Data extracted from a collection
=== Section Start ===

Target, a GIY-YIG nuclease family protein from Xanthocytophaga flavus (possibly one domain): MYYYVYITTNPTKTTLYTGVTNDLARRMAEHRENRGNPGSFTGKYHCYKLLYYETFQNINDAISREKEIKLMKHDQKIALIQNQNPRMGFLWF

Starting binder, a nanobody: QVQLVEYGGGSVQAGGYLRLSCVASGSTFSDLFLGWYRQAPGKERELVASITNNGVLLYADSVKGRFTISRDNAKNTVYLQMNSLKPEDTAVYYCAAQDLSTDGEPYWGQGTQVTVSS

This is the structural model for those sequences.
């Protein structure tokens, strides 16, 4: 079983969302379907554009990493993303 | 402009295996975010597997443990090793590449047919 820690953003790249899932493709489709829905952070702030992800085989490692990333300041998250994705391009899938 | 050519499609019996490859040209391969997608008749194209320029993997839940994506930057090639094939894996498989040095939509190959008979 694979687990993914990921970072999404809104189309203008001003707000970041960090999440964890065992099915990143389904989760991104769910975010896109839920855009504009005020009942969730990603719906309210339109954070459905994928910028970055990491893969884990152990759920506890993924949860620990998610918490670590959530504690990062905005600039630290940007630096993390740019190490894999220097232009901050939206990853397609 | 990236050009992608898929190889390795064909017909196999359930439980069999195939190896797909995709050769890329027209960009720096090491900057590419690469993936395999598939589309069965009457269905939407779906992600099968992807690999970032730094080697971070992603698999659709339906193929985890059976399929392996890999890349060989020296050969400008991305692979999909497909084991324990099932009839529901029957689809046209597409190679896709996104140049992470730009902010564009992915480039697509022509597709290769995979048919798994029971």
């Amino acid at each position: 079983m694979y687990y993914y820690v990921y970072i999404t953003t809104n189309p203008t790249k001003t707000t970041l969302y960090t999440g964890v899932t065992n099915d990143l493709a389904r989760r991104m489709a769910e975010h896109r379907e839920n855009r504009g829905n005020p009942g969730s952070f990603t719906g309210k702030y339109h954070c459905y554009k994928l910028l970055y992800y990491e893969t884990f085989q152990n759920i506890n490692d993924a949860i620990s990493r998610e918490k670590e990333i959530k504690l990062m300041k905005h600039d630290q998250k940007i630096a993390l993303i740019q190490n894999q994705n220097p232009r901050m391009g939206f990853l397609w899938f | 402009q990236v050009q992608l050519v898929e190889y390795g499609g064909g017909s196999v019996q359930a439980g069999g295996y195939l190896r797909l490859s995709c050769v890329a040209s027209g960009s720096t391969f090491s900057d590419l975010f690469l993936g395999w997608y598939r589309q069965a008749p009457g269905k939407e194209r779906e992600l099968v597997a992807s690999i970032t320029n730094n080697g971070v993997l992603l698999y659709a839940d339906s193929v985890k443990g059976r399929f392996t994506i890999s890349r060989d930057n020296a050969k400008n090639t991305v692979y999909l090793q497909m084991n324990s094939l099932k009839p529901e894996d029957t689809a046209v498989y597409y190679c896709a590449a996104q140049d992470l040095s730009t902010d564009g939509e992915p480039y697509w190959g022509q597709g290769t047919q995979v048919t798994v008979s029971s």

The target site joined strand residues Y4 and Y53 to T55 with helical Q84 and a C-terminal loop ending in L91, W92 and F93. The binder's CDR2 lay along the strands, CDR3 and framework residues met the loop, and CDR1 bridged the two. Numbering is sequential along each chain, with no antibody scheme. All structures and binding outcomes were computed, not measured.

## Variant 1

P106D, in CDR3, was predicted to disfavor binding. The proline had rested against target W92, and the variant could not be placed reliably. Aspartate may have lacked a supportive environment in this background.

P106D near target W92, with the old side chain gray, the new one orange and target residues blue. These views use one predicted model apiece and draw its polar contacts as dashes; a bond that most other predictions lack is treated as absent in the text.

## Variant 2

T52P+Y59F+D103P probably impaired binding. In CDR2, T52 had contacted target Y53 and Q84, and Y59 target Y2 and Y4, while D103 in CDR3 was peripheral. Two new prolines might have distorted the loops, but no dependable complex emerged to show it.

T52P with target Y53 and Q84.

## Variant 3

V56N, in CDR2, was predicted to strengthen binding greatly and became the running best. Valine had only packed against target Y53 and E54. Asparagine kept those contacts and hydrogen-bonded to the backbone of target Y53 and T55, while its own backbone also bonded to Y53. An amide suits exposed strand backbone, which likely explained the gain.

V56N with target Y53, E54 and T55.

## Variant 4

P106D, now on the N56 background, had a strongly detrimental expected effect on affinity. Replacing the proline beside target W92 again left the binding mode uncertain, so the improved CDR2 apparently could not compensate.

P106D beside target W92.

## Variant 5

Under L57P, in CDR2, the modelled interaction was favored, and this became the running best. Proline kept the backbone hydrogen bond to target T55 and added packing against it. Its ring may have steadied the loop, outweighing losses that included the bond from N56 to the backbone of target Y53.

=== Section End ===

When a line among the entries contains "running", pull that line out.

**EXPECTED ANSWER**
V56N, in CDR2, was predicted to strengthen binding greatly and became the running best. Valine had only packed against target Y53 and E54. Asparagine kept those contacts and hydrogen-bonded to the backbone of target Y53 and T55, while its own backbone also bonded to Y53. An amide suits exposed strand backbone, which likely explained the gain.
Under L57P, in CDR2, the modelled interaction was favored, and this became the running best. Proline kept the backbone hydrogen bond to target T55 and added packing against it. Its ring may have steadied the loop, outweighing losses that included the bond from N56 to the backbone of target Y53.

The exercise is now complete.